Is this, along with “DOW XX,XXX!” really going to be the kind of analysis we see ahead? If so –and steel yourself for the incoming pun, folks– we are 20,000 Leagues above the ‘see’. Some will love that, while others will be feeling seasick.

At a tangent, I can see some parallels between Verne’s 1870 world of ‘20,000 Leagues Under the Sea’ and the late-2020 world of Dow 30,000.

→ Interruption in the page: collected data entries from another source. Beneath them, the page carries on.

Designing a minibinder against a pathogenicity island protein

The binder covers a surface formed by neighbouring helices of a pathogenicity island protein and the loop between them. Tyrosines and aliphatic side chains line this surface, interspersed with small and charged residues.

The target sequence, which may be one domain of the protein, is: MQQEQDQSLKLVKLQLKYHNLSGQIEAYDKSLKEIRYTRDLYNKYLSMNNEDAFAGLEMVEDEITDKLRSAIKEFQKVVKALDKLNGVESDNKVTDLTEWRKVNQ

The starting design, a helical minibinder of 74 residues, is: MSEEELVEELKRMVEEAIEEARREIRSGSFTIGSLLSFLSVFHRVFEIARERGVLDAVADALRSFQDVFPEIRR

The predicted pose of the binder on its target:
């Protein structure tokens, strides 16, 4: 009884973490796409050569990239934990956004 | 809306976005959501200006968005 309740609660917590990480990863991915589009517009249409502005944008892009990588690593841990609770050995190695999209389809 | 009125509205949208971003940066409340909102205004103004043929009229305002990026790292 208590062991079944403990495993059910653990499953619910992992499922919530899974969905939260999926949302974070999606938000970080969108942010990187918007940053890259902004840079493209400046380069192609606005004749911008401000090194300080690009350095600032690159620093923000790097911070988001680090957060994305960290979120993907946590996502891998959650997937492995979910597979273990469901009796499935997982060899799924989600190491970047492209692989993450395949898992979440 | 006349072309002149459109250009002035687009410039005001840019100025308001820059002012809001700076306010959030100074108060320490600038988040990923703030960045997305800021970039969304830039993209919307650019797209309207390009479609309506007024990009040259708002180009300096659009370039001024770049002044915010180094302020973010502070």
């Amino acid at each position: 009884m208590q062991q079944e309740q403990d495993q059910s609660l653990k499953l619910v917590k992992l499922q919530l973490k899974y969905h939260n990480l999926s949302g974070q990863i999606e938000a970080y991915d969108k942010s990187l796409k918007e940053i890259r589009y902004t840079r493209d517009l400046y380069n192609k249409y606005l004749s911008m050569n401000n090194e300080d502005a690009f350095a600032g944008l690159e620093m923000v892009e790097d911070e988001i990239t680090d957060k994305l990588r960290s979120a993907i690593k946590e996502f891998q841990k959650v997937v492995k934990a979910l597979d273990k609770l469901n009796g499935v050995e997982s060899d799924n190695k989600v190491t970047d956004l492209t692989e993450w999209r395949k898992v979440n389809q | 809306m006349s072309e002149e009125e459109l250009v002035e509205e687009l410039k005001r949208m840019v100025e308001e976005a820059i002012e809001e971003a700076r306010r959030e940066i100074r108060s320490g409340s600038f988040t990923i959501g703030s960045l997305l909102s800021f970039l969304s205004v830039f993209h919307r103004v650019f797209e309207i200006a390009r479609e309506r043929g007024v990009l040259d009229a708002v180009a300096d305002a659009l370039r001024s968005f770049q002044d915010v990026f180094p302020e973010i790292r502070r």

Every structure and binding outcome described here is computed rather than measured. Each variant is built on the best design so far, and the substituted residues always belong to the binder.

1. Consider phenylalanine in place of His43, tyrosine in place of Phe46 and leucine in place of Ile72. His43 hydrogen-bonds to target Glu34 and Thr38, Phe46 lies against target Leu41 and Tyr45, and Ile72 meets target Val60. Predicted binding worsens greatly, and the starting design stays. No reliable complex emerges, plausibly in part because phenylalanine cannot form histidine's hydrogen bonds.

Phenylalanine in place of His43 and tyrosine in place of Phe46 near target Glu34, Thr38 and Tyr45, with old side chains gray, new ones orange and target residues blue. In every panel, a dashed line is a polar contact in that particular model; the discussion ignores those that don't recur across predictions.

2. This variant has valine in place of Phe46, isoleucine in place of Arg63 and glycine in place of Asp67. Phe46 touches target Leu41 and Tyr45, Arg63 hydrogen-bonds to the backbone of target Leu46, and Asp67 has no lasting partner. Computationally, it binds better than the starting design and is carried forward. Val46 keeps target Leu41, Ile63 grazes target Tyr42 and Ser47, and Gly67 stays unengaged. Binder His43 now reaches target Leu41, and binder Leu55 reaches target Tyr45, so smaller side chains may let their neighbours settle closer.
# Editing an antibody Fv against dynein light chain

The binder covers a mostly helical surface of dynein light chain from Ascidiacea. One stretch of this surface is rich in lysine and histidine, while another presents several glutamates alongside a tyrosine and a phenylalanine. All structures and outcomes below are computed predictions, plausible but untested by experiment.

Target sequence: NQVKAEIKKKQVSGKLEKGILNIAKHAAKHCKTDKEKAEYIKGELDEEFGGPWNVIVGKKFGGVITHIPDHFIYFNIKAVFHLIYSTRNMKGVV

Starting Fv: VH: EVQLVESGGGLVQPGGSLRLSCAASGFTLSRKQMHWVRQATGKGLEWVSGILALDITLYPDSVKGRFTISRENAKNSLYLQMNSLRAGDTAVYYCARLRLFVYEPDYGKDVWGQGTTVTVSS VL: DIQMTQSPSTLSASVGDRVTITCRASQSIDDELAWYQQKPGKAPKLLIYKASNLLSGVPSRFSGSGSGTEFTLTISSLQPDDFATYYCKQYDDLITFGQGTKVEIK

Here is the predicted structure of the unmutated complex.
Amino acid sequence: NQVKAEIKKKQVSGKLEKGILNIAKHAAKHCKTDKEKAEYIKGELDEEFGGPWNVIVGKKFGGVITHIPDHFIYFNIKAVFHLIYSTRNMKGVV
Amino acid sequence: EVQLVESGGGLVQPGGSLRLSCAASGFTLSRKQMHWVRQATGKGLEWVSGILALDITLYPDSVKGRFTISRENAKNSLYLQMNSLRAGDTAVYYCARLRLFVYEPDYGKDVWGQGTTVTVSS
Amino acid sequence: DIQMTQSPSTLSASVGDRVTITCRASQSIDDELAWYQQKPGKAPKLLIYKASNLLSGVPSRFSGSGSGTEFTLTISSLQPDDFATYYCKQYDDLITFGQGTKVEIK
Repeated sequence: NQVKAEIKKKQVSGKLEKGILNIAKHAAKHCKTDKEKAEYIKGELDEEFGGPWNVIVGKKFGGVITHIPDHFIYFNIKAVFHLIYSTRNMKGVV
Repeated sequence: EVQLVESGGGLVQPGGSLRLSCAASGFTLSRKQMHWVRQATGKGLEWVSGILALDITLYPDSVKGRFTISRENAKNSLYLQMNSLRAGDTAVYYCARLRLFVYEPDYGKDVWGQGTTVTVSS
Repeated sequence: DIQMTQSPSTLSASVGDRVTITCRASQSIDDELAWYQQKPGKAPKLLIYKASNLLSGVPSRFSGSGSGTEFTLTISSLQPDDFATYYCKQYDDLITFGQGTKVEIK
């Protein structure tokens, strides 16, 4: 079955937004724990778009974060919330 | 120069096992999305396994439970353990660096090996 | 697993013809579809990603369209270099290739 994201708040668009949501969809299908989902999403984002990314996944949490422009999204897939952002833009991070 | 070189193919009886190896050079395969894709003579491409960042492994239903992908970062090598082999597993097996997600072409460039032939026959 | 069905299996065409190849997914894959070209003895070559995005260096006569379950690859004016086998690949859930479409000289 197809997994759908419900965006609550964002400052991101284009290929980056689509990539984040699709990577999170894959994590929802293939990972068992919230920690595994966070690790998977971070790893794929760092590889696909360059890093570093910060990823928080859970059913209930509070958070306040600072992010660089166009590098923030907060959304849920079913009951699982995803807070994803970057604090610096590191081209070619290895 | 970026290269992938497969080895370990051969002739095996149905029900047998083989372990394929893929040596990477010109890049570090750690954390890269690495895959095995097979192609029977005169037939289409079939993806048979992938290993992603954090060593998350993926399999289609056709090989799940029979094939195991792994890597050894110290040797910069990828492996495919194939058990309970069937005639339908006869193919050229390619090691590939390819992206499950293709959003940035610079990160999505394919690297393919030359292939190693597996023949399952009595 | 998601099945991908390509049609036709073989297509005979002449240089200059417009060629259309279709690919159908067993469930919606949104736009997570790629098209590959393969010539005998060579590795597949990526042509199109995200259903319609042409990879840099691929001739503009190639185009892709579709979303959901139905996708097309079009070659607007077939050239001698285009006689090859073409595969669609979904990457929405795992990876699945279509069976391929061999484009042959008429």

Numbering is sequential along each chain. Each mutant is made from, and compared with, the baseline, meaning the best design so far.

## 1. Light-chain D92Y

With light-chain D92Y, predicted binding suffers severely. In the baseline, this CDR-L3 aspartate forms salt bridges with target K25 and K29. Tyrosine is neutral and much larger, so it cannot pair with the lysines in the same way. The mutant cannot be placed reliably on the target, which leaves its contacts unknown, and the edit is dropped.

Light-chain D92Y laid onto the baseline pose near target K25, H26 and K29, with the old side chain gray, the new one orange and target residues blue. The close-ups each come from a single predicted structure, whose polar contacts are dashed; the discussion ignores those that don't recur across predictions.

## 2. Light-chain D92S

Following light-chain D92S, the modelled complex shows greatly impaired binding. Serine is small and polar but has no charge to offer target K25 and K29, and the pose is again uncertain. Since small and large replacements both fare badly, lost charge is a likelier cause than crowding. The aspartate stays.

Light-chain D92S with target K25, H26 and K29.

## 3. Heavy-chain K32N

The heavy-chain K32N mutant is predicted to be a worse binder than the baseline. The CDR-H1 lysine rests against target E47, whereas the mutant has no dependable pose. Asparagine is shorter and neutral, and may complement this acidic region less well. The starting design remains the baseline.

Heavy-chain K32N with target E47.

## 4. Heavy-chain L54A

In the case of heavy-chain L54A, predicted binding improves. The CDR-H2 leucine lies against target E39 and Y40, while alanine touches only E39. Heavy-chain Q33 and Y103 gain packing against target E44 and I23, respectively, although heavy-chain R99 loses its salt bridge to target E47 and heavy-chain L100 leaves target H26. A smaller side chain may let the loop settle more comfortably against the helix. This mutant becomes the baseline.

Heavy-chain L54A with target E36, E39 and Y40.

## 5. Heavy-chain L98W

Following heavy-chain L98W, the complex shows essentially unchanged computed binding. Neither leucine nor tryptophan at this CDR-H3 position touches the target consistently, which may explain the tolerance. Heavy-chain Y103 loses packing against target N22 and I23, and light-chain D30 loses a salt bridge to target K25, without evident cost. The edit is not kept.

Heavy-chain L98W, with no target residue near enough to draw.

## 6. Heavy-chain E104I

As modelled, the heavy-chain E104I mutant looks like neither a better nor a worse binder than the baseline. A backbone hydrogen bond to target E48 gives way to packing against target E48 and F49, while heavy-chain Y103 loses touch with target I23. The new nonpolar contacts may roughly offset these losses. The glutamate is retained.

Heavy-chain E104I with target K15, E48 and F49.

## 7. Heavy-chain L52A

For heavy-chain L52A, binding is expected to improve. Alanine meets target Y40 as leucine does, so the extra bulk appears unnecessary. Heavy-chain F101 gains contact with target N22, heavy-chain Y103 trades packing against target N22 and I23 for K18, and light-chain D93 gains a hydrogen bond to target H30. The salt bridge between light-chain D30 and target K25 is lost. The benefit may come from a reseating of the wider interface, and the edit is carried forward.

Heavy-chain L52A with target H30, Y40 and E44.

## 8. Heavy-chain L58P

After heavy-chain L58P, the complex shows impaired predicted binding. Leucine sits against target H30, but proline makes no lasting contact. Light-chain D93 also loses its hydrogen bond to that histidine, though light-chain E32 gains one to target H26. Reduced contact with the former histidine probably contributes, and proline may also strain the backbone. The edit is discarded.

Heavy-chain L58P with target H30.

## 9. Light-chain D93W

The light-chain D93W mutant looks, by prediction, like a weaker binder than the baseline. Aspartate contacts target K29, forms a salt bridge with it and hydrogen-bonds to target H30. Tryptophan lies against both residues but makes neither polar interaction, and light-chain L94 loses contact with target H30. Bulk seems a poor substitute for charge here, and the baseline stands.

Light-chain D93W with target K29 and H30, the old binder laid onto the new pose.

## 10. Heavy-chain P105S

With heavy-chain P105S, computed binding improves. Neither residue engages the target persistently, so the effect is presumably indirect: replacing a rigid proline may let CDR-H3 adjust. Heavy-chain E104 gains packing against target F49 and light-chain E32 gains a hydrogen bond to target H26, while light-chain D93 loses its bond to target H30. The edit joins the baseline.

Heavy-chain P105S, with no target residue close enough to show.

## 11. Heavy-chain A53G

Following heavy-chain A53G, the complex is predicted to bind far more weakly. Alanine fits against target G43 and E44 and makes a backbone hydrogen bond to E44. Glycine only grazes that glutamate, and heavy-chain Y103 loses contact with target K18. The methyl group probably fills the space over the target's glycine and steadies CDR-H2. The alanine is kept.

  • Verne’s hero is Captain Nemo. Yes, kids, the fishy Nemo you know today is a post-modern reference to classic 19th century French sci-fi: how about that? And Verne’s own use of Nemo was a translation from the Latin translation of the ancient Greek for “No man”, a reference to Odysseus’s escape after his clash with the Cyclops Polyphemus: how about that? Things that look modern can actually have very deep roots; and there is usually more going on under the surface than the child-friendly animation, and associated merchandising, we see.
  • Verne’s iteration of Nemo travels the world’s seas in his futuristic submarine The Nautilus like a crypto libertarian of the kind looking at Bitcoin today and grinning: that after his homeland had been conquered and his family slaughtered by a powerful imperialist nation. (“I am not what is called a civilized man, Professor. I have done with society for reasons that seem good to me. Therefore, I do not obey its laws.”) He is chased down by navy vessels from the US in particular. 
  • The Nautilus has a battle with a giant squid: hasn’t the latter been used as a market metaphor by Matt Taibbi in recent years, and aren’t we hearing about a political Kraken from some (leftfield, or rather rightfield) quarters?
  • Nemo also offers the following wise words: “…we cannot prevent equilibrium from producing its effects. We may brave human laws, but we cannot resist natural ones.”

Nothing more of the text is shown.